▶ _About this exercise_
Beginning with the line that has "## Trial 4: LC 94" and ending with the line that has "Problem: Does LC", retype the entries below exactly, except for the pictures.

(Data excerpts begins)

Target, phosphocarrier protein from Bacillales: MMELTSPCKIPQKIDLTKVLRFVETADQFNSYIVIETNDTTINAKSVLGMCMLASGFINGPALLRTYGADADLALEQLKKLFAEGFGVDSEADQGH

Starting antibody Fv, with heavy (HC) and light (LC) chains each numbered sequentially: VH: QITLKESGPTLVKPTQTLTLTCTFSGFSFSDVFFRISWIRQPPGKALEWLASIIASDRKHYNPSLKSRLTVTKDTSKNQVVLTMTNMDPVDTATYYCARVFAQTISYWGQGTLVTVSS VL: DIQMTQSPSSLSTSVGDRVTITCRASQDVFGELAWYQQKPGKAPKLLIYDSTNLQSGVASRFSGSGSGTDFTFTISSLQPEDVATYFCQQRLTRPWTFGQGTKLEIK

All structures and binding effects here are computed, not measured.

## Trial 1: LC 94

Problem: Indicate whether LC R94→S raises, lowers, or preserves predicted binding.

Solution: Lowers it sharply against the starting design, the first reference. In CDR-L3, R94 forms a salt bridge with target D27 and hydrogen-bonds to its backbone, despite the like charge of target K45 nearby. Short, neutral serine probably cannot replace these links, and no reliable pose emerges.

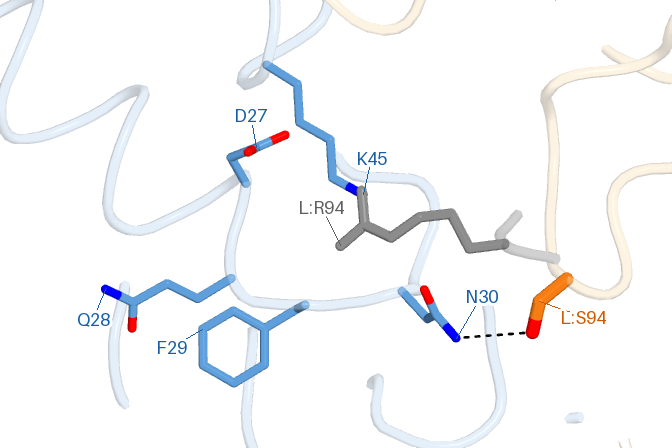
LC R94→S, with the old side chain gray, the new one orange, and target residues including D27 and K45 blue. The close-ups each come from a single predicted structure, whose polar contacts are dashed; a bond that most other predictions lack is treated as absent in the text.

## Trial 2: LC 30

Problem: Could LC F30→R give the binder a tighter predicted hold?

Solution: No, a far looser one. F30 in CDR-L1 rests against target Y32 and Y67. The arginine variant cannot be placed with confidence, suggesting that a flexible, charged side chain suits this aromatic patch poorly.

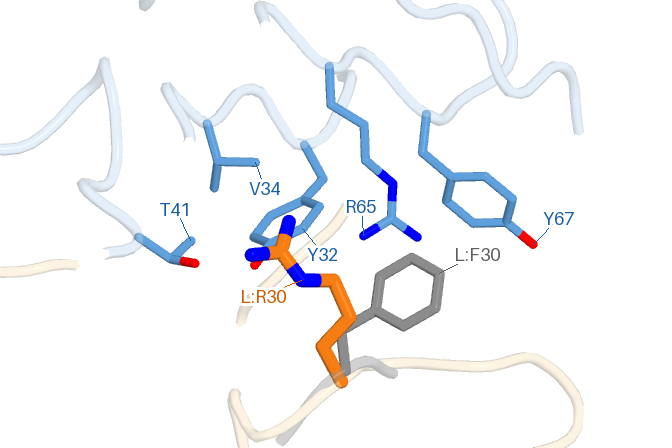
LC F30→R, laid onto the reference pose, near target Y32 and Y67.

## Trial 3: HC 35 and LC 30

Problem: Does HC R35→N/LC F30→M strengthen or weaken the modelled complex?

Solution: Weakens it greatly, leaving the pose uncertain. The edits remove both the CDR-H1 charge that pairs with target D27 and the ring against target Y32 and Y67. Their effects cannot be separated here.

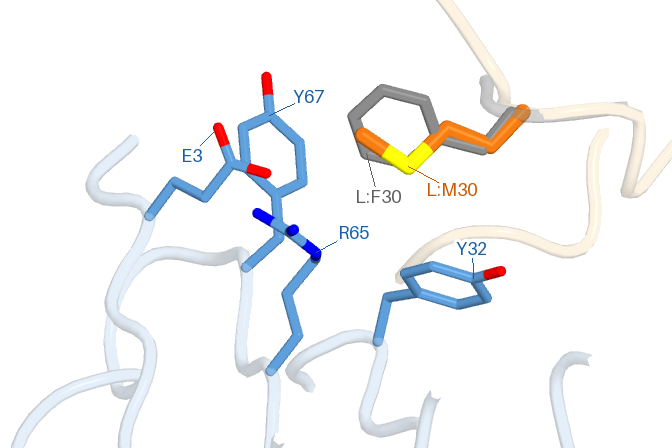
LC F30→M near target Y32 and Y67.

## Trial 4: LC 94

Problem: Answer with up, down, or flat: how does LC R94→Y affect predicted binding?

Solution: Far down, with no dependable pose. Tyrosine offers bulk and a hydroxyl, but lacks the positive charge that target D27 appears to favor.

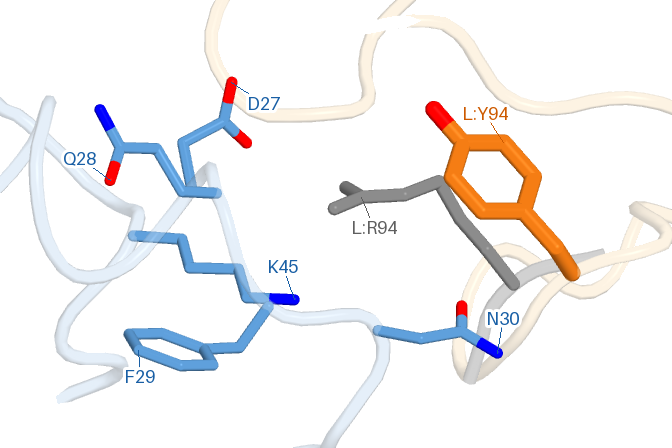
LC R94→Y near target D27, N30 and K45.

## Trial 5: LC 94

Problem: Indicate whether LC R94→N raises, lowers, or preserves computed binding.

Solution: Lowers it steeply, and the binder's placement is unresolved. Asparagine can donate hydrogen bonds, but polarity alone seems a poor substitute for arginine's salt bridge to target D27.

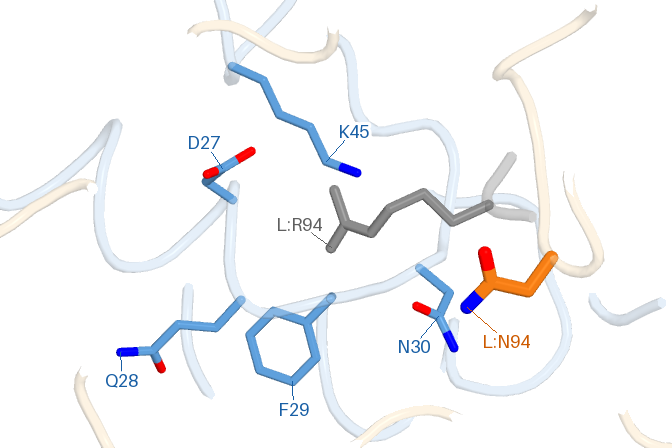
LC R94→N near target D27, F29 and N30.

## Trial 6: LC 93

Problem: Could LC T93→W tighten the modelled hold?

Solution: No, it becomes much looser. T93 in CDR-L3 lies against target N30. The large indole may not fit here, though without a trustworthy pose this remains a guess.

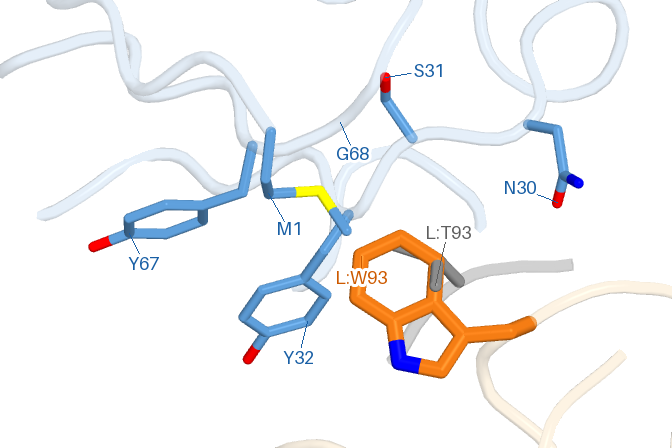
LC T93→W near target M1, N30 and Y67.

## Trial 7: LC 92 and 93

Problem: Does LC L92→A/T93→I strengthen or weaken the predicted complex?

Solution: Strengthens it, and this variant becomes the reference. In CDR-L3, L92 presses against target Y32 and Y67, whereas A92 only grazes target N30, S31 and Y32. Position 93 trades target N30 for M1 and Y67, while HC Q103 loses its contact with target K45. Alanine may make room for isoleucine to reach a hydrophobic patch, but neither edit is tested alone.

(Data excerpts ends)

▶ _Task response_
## Trial 4: LC 94

Problem: Answer with up, down, or flat: how does LC R94→Y affect predicted binding?

Solution: Far down, with no dependable pose. Tyrosine offers bulk and a hydroxyl, but lacks the positive charge that target D27 appears to favor.

LC R94→Y near target D27, N30 and K45.

## Trial 5: LC 94

Problem: Indicate whether LC R94→N raises, lowers, or preserves computed binding.

Solution: Lowers it steeply, and the binder's placement is unresolved. Asparagine can donate hydrogen bonds, but polarity alone seems a poor substitute for arginine's salt bridge to target D27.

LC R94→N near target D27, F29 and N30.

## Trial 6: LC 93

Problem: Could LC T93→W tighten the modelled hold?

Solution: No, it becomes much looser. T93 in CDR-L3 lies against target N30. The large indole may not fit here, though without a trustworthy pose this remains a guess.

LC T93→W near target M1, N30 and Y67.

## Trial 7: LC 92 and 93

Problem: Does LC L92→A/T93→I strengthen or weaken the predicted complex?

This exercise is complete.